Is all your work worth it or could a change in focus and method achieve better results?
To help you to think critically on this consider your responses to the following questions:
- Who defines what quality is? And for whom?
- Whose quality do you prioritise and why?
- How much time, energy and money (e.g. additional staffing, administration and training costs) do you (your service) put into meeting external licensing and other legal requirements, expectations for conformance from the Ministry of Education and Education Review Office and professional obligations? Now, compare this with the time, energy and money put into researching, discussing, planning and anticipating children’s and parents’ wishes and perspectives.
Consider who you are providing the service for – if it is families and children then as much if not more time must go into listening to children and families about their views on quality, what they like, and what improves the quality of experience and benefits.
Your Quality Sits Above Regulatory Standards
Parents will have their own reasons for selecting your particular service. They are likely to have already factored into their decision the organisational characteristics of your service (e.g. location, hours, look and feel).
If your service follows a particular educational philosophy such as Montessori or Rudolf Steiner or has a particular cultural perspective then this could well be important, and a key reason for families to select your service.
To assist parents with their choice you should provide written information and also discuss the organisational, philosophical and cultural characteristics of your service with them (and if possible other family members).
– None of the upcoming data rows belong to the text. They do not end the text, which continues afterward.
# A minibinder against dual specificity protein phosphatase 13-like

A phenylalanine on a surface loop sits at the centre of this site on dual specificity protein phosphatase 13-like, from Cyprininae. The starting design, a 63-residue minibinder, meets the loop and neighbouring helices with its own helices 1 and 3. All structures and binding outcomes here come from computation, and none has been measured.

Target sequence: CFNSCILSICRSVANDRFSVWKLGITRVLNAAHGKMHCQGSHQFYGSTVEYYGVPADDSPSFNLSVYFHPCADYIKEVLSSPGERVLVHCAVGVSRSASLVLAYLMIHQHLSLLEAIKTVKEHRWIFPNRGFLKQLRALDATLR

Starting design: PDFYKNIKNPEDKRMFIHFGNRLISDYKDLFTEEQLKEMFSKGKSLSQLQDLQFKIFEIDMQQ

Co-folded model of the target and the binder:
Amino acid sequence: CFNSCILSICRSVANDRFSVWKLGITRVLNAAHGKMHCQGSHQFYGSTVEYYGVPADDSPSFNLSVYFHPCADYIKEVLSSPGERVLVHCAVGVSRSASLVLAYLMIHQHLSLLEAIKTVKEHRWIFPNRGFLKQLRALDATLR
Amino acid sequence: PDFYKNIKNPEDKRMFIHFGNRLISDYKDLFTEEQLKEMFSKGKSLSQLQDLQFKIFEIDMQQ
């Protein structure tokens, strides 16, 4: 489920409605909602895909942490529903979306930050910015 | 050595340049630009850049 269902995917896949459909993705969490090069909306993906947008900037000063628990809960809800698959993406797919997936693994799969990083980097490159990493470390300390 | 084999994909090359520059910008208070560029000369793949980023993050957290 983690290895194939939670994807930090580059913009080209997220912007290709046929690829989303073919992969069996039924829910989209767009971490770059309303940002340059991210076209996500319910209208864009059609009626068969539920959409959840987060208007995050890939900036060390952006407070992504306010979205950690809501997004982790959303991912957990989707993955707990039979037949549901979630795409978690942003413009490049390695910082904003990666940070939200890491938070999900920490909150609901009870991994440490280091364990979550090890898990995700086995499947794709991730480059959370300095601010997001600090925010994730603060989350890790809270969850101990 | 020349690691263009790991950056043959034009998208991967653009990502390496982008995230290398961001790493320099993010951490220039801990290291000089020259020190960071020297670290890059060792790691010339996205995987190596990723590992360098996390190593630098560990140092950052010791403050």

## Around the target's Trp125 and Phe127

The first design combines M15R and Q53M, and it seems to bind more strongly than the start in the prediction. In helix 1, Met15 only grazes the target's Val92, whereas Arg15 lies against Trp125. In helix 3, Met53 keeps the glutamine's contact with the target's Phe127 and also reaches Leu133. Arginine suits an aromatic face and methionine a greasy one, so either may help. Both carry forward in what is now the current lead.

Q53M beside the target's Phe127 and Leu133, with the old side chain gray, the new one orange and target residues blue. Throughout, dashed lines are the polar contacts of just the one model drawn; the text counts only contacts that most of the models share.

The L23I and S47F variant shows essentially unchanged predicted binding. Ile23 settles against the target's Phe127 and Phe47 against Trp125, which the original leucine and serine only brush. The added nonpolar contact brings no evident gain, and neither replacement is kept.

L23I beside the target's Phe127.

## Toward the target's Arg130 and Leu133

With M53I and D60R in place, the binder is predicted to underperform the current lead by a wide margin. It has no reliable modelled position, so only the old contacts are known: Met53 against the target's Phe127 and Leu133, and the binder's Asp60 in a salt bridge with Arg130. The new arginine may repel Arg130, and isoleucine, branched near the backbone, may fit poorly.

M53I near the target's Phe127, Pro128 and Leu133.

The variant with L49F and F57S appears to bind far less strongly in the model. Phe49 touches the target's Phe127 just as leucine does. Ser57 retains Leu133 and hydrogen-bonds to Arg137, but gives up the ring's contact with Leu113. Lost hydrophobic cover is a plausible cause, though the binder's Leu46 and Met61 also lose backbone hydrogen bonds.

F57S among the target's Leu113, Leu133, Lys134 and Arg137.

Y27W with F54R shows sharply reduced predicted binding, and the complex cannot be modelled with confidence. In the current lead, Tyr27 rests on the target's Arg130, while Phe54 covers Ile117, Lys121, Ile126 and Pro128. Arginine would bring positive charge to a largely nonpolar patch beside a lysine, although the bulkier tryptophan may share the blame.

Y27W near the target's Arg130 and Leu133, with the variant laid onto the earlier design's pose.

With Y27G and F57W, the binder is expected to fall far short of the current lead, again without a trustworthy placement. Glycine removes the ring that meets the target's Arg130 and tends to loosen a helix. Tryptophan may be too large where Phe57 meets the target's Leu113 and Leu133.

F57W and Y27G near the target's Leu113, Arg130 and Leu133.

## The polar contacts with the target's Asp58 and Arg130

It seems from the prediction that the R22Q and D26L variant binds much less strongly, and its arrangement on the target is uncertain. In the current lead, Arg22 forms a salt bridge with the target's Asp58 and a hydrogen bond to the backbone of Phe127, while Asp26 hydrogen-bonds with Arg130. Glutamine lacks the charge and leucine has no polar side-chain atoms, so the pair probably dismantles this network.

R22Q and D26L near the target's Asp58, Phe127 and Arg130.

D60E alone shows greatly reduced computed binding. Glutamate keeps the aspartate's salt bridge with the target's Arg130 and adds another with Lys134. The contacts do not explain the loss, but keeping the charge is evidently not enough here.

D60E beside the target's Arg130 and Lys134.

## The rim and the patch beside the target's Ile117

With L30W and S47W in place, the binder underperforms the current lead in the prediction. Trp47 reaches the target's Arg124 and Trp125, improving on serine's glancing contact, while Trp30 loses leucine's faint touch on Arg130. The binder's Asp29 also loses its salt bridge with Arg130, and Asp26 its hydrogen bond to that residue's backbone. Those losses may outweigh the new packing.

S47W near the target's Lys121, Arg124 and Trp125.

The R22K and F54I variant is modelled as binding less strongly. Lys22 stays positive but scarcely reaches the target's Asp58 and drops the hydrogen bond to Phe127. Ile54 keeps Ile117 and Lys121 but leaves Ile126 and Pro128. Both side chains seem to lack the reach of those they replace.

Simply telling parents that your service is a quality one that is licensed and mentioning other features (e.g. qualified teachers, high adult-child ratio) is not giving parents sufficient information to help them to make their choice.
It is useful to increase parents comfort and support for your service, to have in place a really good induction process including inviting parents with their child to have a number of visits on different days prior to starting.
There are three different, distinct dimensions of quality in the early childhood field, namely: “standards”, “organisational culture/excellence”, and “client benefits”.
Beyond the organisational, philosophical and cultural characteristics that define the quality of your type of service it is possible to strive for higher quality. To describe this higher quality the concept used here is that of “remarkable” quality.
Your most direct stakeholders – children, and their parents and families – are the people for whom you will be constantly assessing quality to see if it is remarkable for them, meets their expectations and provides value.
To go down the road to providing a remarkable quality service you need to be willing to be involved with families. You will be non-judgmental and show respect, display openness, have an ability to take on board values that are not your own and transmit an attitude that nothing is too much trouble.
To be remarkable means delighting and exceeding expectations, providing value and making a positive contribution to families. What is remarkable for one family today may not be remarkable tomorrow. Further every child, every parent and every family will have different perceptions based on experience, their values and what they think.